-- WHAT YOU SHOULD DO --
Every line below that includes the word "Vulcanisaeta" needs to be copied.

-- GIVEN DATA --
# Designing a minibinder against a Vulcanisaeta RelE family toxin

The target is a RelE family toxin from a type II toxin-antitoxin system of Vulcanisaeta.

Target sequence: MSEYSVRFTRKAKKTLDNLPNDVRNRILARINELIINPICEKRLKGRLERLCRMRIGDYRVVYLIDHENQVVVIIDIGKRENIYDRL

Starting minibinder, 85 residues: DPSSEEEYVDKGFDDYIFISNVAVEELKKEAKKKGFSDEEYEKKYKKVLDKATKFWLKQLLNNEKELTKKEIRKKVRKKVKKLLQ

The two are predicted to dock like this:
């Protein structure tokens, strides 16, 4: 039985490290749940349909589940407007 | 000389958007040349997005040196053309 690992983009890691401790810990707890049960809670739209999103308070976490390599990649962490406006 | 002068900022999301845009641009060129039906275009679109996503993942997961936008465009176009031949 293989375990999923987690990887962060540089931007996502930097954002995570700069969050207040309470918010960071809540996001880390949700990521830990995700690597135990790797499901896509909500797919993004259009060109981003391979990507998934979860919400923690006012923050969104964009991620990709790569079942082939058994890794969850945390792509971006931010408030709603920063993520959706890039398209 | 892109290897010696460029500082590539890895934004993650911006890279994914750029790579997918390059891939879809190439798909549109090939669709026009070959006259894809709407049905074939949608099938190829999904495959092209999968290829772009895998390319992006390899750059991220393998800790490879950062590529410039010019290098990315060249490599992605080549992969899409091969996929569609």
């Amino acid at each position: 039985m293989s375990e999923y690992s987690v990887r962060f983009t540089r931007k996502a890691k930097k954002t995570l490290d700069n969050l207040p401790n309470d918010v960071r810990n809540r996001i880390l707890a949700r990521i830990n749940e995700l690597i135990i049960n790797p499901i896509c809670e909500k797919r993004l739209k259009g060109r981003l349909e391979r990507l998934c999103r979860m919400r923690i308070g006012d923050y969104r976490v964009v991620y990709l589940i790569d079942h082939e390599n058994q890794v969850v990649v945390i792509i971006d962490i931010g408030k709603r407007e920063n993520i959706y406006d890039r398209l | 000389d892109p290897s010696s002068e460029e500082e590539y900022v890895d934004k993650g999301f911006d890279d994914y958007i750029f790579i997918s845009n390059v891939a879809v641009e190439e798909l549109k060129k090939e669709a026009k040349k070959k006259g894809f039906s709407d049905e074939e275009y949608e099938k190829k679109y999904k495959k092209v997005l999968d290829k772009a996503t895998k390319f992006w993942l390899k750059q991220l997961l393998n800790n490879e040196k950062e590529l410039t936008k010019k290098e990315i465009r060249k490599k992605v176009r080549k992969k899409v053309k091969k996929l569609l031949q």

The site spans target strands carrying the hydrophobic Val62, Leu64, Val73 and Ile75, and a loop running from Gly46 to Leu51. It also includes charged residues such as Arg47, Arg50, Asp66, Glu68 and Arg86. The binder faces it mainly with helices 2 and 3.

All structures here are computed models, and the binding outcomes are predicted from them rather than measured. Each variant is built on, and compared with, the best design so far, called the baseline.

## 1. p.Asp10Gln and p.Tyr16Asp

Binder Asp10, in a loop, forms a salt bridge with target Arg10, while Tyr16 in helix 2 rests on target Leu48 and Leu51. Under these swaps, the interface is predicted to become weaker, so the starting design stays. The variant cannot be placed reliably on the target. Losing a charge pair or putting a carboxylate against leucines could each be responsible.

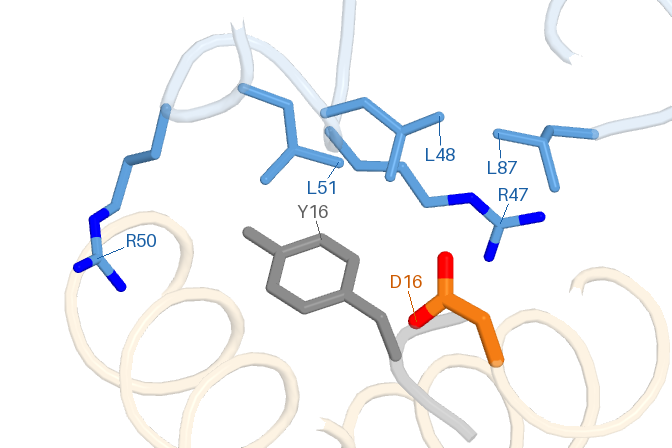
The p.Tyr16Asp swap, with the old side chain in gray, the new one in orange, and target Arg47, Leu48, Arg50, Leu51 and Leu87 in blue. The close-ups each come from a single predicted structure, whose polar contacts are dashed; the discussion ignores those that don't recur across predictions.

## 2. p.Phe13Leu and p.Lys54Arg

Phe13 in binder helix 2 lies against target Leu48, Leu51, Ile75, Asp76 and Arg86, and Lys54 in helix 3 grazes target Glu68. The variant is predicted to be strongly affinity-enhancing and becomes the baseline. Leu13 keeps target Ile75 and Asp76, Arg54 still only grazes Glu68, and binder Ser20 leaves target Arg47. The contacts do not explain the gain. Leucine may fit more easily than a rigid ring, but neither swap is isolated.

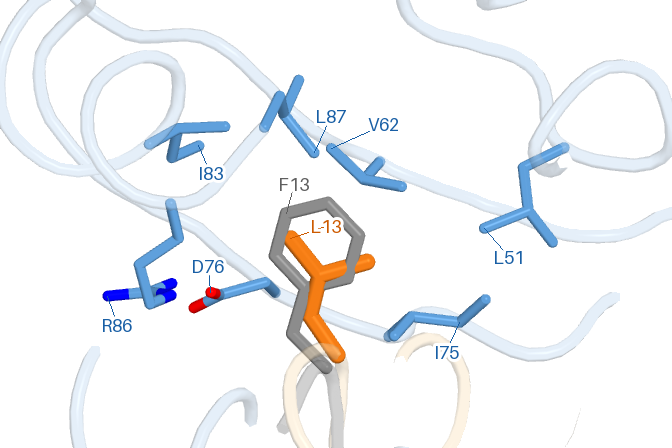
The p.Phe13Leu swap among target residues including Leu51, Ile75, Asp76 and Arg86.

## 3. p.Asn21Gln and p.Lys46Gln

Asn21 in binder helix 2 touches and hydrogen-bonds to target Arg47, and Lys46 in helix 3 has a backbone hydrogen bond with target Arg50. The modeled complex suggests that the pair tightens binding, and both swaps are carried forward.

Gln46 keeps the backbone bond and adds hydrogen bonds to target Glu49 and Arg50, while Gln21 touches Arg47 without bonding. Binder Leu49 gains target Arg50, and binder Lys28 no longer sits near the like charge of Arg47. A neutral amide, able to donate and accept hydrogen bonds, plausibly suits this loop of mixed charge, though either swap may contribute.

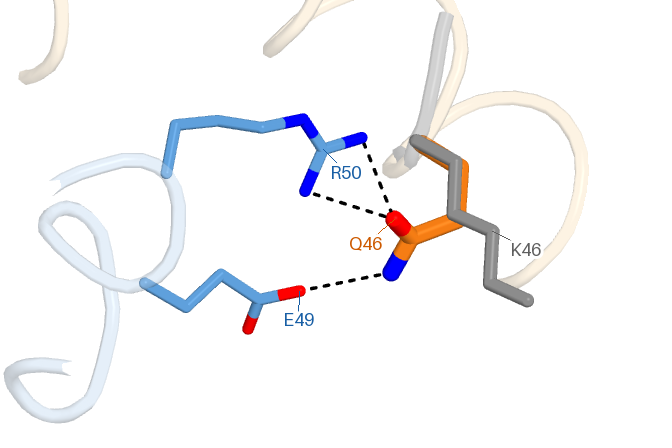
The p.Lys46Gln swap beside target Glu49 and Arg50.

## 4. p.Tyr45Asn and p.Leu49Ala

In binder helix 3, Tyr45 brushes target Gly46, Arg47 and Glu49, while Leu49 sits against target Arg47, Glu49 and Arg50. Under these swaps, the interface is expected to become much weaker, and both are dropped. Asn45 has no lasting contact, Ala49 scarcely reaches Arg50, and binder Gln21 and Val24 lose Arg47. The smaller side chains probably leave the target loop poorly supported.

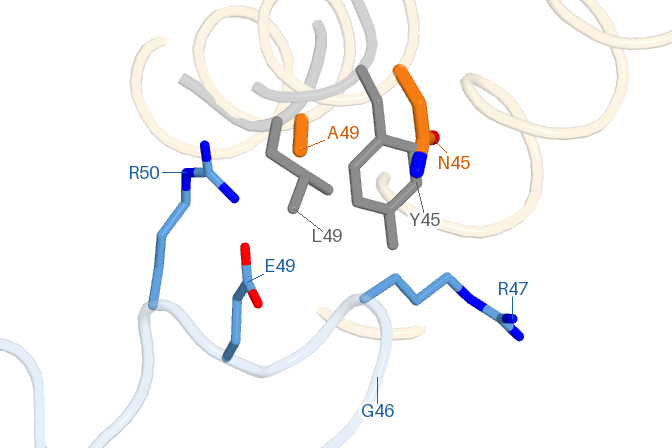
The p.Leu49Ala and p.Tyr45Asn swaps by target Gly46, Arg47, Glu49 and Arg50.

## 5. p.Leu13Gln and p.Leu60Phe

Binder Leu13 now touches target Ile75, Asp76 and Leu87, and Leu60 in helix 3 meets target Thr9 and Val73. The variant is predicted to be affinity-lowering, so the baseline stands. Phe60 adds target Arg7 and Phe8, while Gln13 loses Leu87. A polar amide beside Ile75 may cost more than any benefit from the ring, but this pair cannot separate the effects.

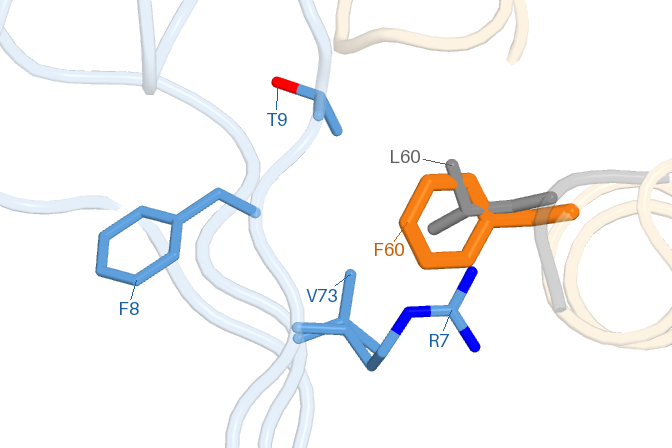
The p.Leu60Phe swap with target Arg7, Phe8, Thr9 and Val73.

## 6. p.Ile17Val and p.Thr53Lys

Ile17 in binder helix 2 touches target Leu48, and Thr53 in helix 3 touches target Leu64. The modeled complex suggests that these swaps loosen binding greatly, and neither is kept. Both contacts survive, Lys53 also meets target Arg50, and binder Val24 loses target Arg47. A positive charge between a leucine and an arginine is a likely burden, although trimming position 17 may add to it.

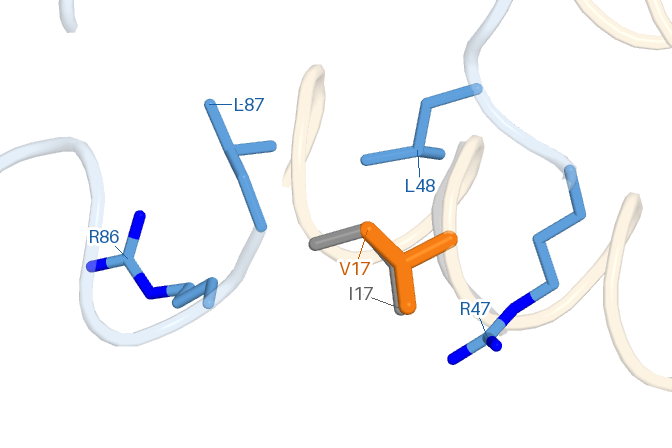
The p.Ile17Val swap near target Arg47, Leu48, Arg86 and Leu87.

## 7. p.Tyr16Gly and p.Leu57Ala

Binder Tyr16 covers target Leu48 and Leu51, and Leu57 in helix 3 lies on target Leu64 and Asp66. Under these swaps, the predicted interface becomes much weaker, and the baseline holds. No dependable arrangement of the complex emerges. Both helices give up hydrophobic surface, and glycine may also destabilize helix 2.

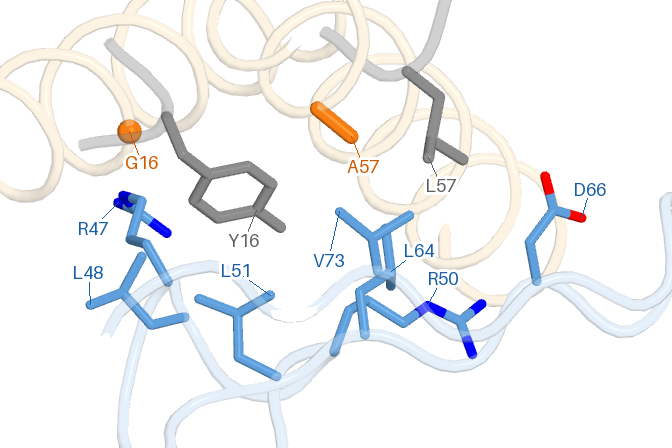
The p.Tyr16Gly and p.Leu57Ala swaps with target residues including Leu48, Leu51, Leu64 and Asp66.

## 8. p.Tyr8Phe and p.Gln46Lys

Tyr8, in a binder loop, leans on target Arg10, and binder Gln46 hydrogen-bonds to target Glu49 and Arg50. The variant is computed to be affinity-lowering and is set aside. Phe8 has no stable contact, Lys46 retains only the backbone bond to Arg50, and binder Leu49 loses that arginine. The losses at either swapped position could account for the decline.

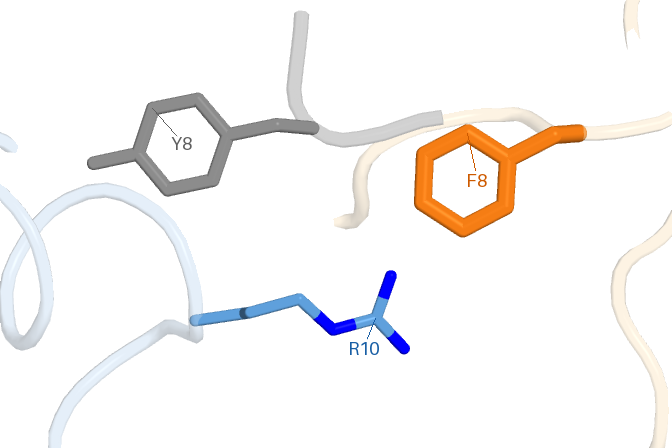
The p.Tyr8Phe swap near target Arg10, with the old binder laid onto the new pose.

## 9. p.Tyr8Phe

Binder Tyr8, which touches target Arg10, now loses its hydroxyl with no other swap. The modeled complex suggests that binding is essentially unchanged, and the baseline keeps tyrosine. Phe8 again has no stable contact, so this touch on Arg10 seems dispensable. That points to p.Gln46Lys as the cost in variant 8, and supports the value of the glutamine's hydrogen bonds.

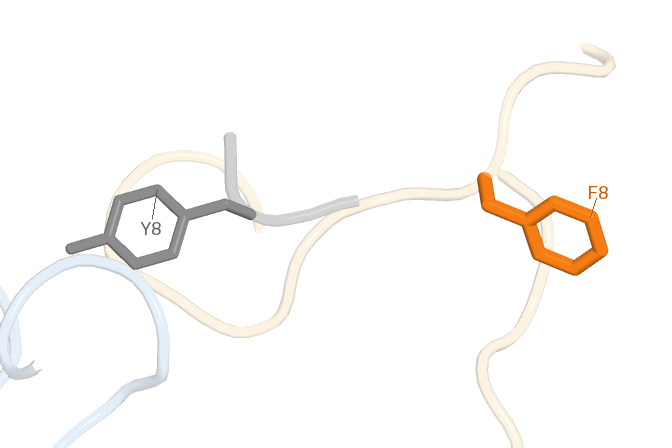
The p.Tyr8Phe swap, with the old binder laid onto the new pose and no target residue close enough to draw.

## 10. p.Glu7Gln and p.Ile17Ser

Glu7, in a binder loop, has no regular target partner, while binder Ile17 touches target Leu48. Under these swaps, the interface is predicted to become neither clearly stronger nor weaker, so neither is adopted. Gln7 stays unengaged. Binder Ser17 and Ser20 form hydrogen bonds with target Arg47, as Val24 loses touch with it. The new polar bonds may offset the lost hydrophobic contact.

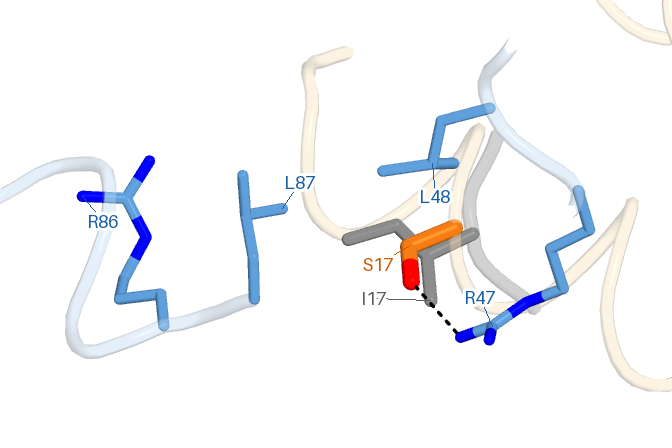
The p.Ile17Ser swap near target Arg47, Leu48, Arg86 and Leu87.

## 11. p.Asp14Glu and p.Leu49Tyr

-- TASK SOLUTION --
# Designing a minibinder against a Vulcanisaeta RelE family toxin
The target is a RelE family toxin from a type II toxin-antitoxin system of Vulcanisaeta.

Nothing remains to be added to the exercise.